* _Task_
From the entries that follow, gather each line holding the word "covers".

* _Data extracted from a collection_
____________

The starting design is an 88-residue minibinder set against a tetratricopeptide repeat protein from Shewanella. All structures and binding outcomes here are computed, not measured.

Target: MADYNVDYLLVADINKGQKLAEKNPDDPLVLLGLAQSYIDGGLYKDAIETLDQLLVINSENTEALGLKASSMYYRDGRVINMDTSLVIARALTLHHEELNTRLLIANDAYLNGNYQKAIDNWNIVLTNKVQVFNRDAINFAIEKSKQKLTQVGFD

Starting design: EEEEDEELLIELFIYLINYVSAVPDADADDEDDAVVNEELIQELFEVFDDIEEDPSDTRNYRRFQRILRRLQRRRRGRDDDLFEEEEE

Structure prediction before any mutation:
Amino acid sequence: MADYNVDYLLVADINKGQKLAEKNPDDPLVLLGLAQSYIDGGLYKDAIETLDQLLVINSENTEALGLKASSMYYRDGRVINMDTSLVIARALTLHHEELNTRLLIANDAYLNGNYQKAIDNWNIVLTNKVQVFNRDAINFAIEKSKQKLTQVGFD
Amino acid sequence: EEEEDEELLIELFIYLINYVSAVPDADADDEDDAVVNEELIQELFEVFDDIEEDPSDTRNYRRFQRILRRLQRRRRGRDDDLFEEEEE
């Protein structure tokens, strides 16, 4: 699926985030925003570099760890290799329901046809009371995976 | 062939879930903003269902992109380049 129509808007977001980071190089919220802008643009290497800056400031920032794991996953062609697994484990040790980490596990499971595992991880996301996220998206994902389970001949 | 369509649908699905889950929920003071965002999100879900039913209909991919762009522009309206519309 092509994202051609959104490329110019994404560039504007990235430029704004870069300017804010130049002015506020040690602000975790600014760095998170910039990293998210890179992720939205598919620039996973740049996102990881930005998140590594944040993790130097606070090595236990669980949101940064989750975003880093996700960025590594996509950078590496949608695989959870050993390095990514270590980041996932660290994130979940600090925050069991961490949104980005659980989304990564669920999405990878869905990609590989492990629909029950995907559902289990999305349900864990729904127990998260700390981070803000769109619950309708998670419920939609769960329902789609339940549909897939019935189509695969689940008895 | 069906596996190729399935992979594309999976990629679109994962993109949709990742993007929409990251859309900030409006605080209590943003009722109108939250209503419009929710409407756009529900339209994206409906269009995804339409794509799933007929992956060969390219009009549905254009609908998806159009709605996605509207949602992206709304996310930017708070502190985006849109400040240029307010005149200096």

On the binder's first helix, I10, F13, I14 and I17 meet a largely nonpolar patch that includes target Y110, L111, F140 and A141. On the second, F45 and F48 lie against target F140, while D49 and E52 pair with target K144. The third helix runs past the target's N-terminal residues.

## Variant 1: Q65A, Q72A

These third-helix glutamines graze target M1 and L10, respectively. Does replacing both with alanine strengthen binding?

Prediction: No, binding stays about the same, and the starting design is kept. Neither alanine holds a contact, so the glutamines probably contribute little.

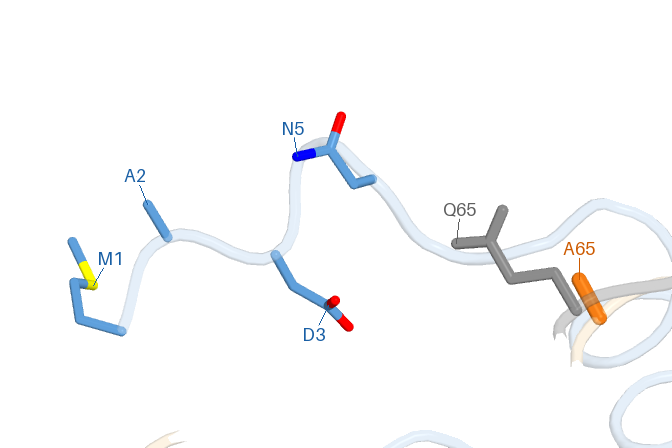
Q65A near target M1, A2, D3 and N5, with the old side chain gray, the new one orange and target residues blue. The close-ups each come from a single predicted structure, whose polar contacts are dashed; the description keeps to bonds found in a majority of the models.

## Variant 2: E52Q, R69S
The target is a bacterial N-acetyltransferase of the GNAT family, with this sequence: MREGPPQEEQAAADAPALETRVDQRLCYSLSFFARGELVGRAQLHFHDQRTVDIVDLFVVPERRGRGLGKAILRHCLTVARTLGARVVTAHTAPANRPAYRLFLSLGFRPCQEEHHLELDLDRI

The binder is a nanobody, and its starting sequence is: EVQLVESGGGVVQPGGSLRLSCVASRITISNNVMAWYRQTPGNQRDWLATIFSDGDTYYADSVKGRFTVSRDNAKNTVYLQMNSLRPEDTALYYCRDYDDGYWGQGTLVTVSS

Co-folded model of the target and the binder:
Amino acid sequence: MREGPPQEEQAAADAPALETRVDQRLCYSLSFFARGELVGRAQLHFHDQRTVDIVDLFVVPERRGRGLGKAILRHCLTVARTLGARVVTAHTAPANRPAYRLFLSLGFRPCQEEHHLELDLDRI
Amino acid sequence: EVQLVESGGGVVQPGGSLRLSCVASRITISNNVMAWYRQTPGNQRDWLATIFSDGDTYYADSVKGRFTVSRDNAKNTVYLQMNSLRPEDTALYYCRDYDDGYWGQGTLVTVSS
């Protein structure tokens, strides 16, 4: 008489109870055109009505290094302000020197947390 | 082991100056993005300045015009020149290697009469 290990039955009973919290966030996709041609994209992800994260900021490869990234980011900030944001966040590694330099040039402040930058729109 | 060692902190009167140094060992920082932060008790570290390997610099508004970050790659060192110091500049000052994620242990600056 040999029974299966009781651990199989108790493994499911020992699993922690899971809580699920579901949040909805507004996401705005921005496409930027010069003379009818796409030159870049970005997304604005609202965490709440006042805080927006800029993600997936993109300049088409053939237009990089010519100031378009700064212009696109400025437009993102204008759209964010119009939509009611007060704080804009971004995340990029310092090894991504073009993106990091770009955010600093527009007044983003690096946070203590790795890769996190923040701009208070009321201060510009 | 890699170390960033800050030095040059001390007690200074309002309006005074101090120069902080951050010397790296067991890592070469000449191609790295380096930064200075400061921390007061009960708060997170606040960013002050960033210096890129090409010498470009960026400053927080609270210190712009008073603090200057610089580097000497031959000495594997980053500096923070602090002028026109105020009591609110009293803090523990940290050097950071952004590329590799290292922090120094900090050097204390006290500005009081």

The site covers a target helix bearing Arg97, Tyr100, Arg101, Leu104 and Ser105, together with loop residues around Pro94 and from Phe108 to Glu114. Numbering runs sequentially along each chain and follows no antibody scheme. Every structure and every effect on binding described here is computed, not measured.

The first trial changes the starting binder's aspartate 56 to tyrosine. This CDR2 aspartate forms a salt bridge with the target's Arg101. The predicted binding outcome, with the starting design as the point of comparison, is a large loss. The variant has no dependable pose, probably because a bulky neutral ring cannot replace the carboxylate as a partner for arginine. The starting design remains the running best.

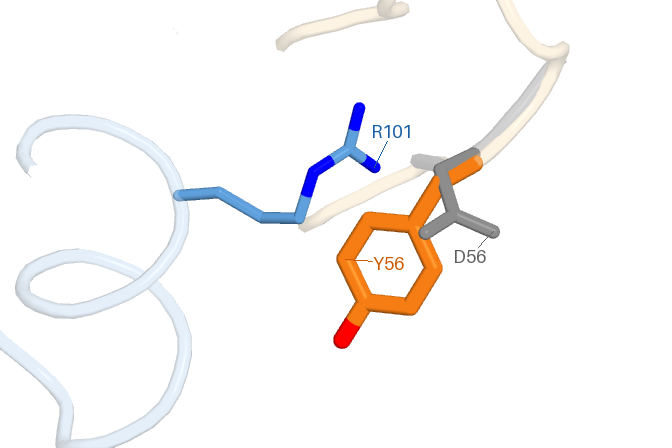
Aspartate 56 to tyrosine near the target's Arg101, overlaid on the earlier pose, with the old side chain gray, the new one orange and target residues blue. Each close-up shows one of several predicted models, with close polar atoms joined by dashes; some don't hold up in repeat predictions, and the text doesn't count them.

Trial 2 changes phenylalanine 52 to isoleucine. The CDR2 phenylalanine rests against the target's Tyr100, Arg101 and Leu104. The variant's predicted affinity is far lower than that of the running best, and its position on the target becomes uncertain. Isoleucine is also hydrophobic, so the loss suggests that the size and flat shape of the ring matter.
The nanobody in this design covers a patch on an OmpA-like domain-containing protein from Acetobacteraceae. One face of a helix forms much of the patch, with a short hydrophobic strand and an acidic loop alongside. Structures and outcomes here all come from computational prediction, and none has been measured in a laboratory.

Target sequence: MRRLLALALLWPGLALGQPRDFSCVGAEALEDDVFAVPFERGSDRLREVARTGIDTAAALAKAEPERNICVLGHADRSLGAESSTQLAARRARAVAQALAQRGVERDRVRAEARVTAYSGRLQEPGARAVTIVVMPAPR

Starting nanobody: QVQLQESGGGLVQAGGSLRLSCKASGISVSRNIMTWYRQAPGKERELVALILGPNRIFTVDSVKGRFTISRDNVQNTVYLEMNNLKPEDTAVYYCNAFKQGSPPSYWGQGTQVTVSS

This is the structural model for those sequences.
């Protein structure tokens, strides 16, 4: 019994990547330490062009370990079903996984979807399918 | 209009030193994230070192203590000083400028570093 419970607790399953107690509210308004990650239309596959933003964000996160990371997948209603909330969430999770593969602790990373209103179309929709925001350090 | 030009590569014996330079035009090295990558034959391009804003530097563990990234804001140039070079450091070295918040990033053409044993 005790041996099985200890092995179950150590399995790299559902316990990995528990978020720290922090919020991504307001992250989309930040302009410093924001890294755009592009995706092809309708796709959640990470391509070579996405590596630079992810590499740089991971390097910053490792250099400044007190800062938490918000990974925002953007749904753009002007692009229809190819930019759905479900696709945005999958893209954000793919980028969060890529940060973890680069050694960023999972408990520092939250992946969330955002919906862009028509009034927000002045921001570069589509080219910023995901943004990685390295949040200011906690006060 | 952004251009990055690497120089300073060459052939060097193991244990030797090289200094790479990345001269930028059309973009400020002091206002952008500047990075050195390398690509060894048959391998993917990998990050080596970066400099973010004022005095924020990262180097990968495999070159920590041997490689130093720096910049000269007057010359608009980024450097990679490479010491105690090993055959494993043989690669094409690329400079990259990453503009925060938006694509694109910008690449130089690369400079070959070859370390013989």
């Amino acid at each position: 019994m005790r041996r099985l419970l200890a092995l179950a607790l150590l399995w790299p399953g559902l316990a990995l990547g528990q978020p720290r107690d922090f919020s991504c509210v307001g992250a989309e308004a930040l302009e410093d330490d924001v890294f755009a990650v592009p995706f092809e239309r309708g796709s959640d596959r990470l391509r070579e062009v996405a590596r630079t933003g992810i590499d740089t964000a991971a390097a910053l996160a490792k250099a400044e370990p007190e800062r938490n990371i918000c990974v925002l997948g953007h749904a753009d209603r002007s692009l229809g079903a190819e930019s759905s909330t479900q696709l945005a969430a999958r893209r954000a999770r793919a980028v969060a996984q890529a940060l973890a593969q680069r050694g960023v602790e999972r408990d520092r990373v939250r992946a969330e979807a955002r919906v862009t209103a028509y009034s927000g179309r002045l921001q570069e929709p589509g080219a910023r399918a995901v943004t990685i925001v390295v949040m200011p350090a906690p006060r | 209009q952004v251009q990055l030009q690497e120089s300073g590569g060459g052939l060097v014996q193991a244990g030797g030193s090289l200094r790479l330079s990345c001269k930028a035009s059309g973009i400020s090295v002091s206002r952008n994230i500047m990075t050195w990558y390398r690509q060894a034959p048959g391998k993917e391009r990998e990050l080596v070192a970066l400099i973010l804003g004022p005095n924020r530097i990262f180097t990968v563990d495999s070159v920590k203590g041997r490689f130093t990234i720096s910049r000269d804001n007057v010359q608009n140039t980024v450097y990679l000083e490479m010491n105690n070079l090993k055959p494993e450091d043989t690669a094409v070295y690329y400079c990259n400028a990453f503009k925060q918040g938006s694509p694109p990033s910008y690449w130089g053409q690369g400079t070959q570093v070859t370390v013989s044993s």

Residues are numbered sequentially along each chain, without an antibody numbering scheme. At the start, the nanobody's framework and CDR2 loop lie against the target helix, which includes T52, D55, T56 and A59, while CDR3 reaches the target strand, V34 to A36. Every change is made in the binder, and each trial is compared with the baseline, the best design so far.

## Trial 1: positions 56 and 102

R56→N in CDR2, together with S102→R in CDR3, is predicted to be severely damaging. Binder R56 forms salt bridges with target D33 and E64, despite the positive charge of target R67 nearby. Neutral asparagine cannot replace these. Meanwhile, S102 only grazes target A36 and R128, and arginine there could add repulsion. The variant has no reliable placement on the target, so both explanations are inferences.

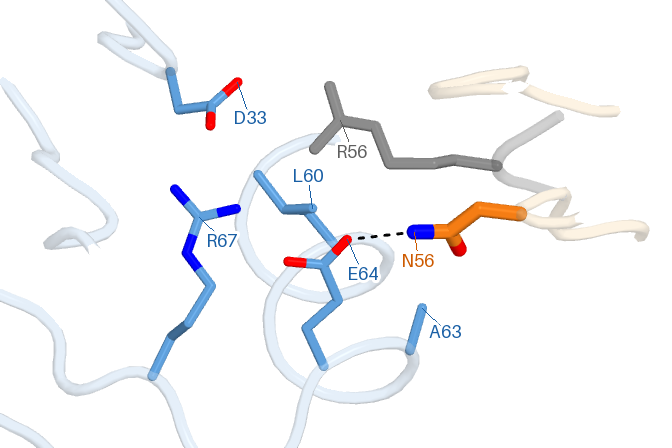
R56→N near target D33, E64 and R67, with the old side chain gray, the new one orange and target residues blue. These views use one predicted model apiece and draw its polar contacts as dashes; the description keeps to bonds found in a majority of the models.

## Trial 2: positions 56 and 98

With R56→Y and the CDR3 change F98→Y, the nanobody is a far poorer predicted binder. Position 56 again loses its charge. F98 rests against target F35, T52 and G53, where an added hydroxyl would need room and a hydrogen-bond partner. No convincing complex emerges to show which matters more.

____________

* _Result below_
The site covers a target helix bearing Arg97, Tyr100, Arg101, Leu104 and Ser105, together with loop residues around Pro94 and from Phe108 to Glu114. Numbering runs sequentially along each chain and follows no antibody scheme. Every structure and every effect on binding described here is computed, not measured.
The nanobody in this design covers a patch on an OmpA-like domain-containing protein from Acetobacteraceae. One face of a helix forms much of the patch, with a short hydrophobic strand and an acidic loop alongside. Structures and outcomes here all come from computational prediction, and none has been measured in a laboratory.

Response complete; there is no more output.